(Information shown begins)

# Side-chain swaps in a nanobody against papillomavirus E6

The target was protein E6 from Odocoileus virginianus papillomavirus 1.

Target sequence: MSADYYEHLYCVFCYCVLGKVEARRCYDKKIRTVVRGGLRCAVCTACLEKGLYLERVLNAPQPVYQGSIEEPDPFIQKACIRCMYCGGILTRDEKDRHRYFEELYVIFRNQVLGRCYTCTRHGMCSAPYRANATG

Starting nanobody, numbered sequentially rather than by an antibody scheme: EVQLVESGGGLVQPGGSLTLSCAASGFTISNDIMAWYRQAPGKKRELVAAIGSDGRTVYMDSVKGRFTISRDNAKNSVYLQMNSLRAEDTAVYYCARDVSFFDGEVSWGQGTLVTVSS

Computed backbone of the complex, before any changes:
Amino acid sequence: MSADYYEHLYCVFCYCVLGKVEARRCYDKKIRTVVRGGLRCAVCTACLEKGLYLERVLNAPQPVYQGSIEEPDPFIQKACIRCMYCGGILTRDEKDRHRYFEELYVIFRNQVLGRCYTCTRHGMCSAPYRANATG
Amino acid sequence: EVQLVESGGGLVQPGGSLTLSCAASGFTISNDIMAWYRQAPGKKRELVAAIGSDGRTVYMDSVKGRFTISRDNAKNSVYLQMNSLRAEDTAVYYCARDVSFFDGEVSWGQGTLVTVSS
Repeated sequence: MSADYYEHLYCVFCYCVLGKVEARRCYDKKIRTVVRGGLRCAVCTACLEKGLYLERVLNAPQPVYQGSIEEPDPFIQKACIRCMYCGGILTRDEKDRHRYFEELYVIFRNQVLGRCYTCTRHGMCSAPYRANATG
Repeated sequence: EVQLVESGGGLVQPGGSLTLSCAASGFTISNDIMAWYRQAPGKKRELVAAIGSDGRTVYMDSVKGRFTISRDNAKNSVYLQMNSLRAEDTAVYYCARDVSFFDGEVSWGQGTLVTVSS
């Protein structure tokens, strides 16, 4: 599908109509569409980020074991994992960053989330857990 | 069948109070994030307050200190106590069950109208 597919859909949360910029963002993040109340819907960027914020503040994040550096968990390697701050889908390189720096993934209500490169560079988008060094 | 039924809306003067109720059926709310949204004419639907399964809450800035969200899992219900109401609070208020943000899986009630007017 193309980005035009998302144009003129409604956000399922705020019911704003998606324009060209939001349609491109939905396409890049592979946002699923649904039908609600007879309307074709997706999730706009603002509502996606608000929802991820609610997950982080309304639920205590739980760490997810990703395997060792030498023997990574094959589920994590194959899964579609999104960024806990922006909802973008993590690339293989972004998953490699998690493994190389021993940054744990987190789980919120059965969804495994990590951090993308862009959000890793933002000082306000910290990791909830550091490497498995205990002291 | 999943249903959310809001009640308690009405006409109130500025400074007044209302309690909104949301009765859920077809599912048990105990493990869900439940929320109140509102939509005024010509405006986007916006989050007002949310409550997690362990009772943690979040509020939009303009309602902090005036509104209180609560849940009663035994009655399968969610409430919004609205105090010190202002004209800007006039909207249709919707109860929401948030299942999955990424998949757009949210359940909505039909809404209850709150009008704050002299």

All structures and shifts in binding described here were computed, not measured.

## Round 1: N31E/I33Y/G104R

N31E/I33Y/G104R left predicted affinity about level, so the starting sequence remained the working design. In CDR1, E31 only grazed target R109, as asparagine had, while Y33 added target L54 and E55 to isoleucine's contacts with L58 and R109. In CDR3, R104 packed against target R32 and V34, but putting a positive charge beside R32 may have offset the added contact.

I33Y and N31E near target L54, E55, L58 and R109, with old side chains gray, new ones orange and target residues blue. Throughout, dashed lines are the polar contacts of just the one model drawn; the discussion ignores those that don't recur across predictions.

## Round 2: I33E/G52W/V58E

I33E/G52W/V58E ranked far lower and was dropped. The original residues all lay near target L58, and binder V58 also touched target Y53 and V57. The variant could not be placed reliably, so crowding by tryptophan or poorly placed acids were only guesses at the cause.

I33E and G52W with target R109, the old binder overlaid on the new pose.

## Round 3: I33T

(Information shown ends)

**Prompt**
From the records above, pull every line that has the string "papillomavirus" and copy it.

**Exercise response**
# Side-chain swaps in a nanobody against papillomavirus E6
The target was protein E6 from Odocoileus virginianus papillomavirus 1.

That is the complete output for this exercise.